**ABOUT THIS TASK:**
Work out how many lines in the entries below contain the string "meets". Reply with that figure alone.

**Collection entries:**
=-=-=-=-=

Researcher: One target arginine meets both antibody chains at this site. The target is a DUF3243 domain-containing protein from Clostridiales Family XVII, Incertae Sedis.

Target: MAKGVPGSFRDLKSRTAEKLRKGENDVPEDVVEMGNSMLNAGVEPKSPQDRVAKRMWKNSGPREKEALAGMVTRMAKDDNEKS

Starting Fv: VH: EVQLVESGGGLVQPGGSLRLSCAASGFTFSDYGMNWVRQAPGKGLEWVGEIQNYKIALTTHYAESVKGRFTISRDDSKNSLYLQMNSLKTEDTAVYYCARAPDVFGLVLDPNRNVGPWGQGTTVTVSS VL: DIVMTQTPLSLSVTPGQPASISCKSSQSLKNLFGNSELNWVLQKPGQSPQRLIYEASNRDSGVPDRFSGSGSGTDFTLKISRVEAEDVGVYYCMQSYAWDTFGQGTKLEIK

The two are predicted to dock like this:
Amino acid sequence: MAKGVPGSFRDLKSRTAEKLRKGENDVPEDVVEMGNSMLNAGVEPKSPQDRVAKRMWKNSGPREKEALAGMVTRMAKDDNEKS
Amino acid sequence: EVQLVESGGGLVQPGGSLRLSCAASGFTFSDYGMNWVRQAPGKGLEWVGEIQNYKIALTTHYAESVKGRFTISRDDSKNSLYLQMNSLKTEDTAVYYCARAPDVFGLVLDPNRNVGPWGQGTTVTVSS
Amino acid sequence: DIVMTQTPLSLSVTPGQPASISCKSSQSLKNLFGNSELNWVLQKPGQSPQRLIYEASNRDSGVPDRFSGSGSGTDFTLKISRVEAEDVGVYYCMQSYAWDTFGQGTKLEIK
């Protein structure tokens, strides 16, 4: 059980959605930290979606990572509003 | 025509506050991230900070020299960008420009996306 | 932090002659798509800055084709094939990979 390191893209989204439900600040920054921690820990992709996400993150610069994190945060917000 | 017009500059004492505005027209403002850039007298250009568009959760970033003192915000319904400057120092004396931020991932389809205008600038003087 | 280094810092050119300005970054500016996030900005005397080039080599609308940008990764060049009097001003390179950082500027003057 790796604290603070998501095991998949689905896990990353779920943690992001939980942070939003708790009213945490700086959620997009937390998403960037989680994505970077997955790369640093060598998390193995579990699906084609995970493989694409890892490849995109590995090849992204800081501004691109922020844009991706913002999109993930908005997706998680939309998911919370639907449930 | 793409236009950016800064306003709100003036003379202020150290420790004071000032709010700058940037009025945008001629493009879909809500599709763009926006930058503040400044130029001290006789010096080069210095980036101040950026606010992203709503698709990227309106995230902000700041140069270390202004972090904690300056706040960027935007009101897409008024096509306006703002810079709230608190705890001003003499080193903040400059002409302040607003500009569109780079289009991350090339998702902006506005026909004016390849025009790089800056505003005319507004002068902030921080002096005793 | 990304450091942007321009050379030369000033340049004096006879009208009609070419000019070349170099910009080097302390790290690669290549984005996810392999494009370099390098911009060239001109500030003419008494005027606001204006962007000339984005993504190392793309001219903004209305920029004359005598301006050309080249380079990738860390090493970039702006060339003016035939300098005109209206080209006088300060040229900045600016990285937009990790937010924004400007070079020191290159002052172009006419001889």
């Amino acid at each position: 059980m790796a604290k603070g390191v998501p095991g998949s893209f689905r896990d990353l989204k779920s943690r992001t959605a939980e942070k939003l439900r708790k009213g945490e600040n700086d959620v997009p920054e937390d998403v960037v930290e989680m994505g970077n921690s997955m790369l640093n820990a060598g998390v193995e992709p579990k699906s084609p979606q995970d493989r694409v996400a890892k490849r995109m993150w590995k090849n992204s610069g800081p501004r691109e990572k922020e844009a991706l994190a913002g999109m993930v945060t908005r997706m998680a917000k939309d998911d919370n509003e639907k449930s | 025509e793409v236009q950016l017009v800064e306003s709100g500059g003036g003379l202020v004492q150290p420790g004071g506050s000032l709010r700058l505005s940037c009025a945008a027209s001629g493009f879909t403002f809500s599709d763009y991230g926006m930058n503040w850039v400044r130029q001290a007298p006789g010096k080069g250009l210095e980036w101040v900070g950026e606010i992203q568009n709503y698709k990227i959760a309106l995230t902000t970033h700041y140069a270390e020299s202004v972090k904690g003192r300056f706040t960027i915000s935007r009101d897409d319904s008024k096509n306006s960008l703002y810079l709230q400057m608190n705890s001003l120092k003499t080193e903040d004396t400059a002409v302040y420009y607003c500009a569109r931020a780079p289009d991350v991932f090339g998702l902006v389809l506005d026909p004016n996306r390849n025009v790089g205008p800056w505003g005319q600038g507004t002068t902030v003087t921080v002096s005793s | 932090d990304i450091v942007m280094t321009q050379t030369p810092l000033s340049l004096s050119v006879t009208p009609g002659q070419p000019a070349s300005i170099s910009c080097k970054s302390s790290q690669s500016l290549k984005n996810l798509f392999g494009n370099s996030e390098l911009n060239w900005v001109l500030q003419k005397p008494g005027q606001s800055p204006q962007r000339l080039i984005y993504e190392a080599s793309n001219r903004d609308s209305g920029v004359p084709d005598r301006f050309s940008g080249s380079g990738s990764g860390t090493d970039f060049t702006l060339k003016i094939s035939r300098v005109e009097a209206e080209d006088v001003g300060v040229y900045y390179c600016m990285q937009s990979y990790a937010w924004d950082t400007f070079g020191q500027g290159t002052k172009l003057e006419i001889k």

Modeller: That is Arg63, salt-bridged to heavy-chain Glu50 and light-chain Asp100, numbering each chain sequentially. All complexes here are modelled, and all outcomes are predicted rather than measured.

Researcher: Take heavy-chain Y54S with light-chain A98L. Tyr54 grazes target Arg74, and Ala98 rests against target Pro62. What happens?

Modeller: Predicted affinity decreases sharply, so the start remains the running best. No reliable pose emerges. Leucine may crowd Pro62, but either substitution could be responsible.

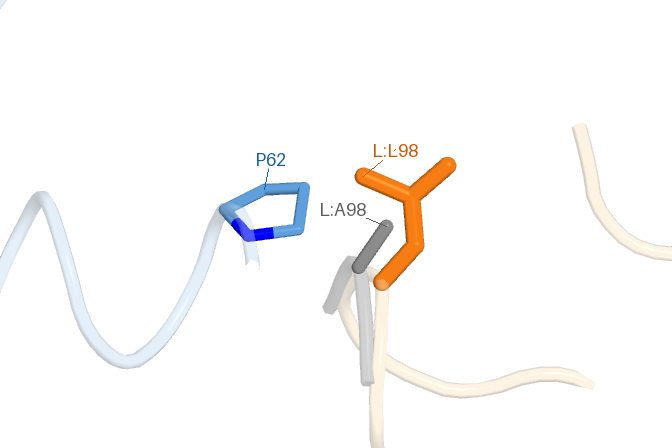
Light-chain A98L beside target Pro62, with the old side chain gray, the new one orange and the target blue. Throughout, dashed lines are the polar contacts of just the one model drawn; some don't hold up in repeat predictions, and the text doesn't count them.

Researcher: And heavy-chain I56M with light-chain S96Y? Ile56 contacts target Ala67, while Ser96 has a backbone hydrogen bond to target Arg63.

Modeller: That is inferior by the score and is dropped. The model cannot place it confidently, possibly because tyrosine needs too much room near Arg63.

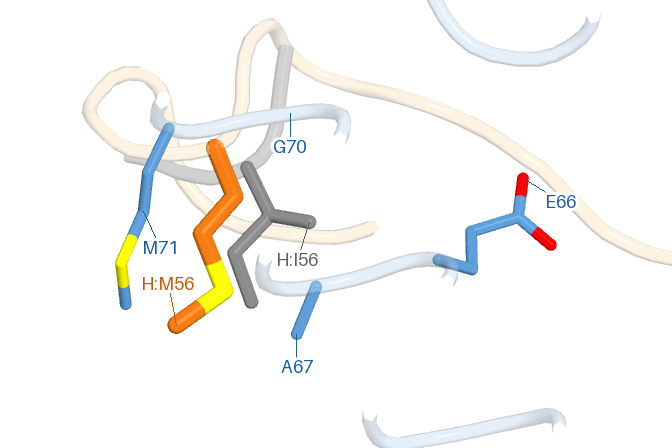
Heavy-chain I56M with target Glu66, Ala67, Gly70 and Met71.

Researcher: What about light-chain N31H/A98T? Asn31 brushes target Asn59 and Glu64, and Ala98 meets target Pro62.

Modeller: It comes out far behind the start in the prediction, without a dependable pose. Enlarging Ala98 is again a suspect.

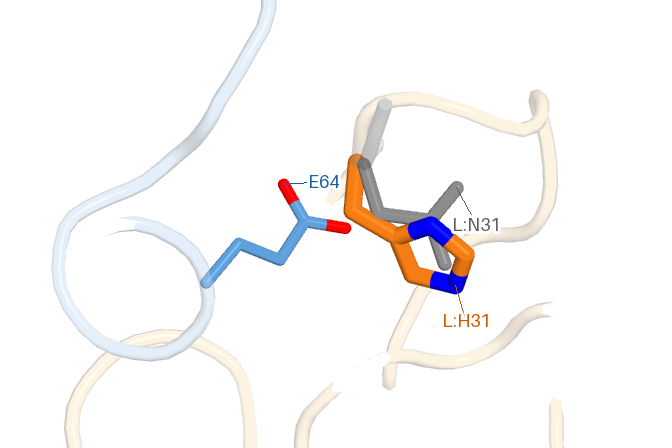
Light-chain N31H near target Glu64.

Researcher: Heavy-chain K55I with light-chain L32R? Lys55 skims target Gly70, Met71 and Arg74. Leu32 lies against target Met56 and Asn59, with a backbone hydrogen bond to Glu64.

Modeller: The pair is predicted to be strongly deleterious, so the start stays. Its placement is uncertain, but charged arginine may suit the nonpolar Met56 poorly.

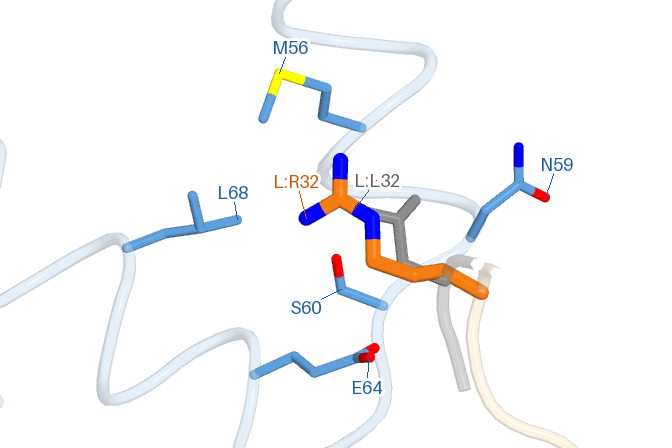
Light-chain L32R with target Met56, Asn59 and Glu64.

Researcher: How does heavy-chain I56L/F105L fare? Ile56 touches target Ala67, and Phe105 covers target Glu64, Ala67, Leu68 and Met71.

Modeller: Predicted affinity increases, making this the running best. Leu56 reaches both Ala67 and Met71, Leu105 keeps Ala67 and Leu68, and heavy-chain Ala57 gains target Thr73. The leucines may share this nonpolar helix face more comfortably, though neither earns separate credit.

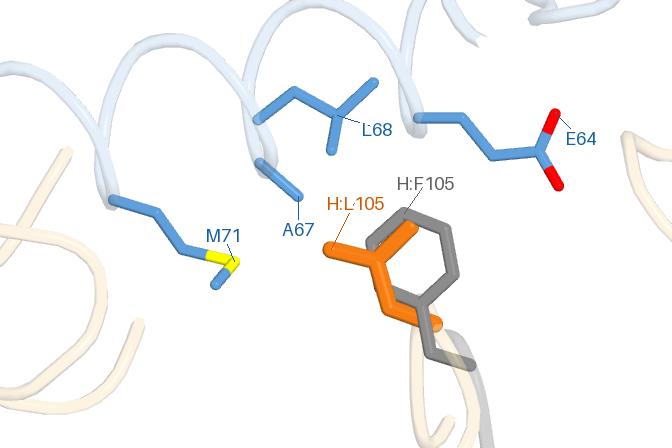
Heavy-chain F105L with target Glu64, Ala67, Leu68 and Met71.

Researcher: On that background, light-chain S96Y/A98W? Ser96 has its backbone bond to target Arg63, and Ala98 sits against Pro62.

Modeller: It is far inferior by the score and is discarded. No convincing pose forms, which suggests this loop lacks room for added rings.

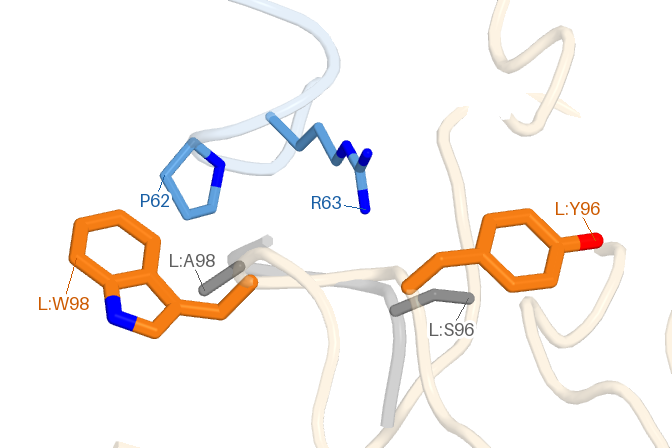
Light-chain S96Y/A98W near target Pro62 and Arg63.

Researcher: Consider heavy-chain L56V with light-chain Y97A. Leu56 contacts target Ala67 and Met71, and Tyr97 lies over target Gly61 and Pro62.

=-=-=-=-=

**COMPLETED TASK:**
2